WHAT YOU WILL DO
Each line in the material below, starting at the one that contains "Problem: What happens" and ending at the one that contains "## p.Ala14Trp and p.Ser15Glu", should be repeated exactly; the pictures should not.

ENTRIES PROVIDED
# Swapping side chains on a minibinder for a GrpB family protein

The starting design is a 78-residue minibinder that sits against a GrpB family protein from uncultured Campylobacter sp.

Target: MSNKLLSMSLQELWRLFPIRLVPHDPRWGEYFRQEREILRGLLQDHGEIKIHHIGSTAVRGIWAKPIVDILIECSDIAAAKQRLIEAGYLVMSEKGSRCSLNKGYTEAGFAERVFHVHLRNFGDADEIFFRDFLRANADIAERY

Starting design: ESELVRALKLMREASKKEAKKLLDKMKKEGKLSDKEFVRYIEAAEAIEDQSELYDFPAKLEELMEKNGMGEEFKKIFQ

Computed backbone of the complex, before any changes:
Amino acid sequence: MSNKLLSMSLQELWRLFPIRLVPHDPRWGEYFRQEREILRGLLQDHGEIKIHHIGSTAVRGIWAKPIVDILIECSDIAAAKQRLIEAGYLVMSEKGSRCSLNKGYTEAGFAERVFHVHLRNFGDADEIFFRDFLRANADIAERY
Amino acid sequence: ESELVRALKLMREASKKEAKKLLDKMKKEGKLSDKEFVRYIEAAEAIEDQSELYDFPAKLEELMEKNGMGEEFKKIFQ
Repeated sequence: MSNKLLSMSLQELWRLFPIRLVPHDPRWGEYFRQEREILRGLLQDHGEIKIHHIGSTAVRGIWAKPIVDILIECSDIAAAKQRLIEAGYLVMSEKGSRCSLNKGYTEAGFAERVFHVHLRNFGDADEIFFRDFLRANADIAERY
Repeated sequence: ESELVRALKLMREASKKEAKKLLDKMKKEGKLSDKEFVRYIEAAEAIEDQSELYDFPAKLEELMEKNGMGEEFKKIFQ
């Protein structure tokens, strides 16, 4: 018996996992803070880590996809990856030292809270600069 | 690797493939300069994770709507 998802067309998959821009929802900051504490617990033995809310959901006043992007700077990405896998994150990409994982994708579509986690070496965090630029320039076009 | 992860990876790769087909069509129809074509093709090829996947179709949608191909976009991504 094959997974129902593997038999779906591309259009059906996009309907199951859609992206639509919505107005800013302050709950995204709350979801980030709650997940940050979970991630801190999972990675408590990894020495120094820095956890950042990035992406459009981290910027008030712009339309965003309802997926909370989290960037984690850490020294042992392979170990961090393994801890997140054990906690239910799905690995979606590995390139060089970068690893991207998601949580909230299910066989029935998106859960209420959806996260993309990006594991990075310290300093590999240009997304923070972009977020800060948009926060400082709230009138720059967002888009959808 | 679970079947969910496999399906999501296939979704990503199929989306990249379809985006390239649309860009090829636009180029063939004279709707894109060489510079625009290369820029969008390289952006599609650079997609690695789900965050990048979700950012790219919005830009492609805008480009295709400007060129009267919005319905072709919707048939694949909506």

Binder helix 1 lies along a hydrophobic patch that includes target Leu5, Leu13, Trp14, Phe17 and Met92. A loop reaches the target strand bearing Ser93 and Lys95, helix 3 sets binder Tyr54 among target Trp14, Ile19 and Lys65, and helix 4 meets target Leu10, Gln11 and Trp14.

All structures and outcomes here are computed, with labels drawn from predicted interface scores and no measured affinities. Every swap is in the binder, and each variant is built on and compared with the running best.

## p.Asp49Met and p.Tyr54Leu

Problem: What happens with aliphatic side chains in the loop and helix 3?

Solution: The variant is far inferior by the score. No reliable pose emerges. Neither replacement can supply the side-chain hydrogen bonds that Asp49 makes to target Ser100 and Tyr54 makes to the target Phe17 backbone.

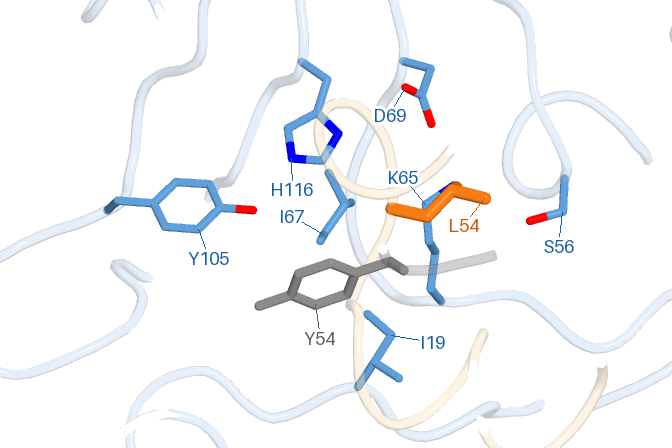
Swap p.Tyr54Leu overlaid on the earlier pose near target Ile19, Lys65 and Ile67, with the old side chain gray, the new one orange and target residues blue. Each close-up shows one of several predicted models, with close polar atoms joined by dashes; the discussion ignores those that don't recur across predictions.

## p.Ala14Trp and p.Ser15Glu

---

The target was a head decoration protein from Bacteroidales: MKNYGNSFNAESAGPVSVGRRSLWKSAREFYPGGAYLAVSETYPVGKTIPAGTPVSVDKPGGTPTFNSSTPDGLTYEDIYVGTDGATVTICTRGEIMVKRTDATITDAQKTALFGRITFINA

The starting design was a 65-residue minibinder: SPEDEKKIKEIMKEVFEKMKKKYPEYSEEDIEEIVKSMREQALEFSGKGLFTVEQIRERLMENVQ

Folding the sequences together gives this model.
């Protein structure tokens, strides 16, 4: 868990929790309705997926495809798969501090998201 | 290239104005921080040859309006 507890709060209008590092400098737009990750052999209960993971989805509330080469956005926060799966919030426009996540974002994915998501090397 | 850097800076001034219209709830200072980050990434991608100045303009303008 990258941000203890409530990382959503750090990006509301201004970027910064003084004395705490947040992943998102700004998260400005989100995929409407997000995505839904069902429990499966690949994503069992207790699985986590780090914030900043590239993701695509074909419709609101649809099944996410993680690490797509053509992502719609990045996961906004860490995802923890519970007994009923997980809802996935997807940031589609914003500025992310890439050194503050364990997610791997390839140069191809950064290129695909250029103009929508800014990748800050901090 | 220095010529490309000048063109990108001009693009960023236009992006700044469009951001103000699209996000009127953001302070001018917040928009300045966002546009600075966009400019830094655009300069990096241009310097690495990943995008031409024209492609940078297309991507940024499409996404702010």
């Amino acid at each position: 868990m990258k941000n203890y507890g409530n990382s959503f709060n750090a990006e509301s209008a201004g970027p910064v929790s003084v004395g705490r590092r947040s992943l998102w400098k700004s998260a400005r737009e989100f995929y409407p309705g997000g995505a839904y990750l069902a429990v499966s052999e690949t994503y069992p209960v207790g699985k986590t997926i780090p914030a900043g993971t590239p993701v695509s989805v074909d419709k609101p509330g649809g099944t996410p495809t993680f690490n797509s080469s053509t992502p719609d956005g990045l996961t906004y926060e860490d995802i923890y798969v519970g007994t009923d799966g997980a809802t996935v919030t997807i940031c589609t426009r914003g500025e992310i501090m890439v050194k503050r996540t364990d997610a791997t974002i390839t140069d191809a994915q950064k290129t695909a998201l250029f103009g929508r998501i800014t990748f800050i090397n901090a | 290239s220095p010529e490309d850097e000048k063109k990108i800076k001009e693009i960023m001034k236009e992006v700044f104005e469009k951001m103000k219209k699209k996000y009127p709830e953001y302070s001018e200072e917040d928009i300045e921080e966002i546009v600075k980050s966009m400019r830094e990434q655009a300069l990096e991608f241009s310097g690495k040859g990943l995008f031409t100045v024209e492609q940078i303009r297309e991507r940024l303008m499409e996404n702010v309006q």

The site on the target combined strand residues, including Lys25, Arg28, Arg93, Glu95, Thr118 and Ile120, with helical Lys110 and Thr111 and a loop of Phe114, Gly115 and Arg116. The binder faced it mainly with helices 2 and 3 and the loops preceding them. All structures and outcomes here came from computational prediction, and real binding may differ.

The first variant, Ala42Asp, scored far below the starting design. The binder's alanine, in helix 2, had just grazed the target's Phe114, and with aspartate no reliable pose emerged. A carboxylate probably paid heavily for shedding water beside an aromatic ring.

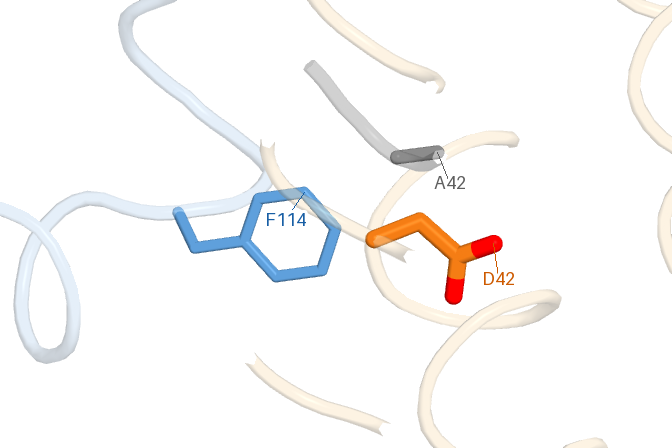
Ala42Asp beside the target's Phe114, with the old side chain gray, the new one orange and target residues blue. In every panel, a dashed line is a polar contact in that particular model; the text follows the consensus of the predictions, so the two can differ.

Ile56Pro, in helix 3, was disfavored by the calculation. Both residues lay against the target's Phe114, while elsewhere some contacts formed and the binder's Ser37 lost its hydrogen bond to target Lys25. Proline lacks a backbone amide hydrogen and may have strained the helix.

RESULT OF THE TASK
Problem: What happens with aliphatic side chains in the loop and helix 3?

Solution: The variant is far inferior by the score. No reliable pose emerges. Neither replacement can supply the side-chain hydrogen bonds that Asp49 makes to target Ser100 and Tyr54 makes to the target Phe17 backbone.

Swap p.Tyr54Leu overlaid on the earlier pose near target Ile19, Lys65 and Ile67, with the old side chain gray, the new one orange and target residues blue. Each close-up shows one of several predicted models, with close polar atoms joined by dashes; the discussion ignores those that don't recur across predictions.

## p.Ala14Trp and p.Ser15Glu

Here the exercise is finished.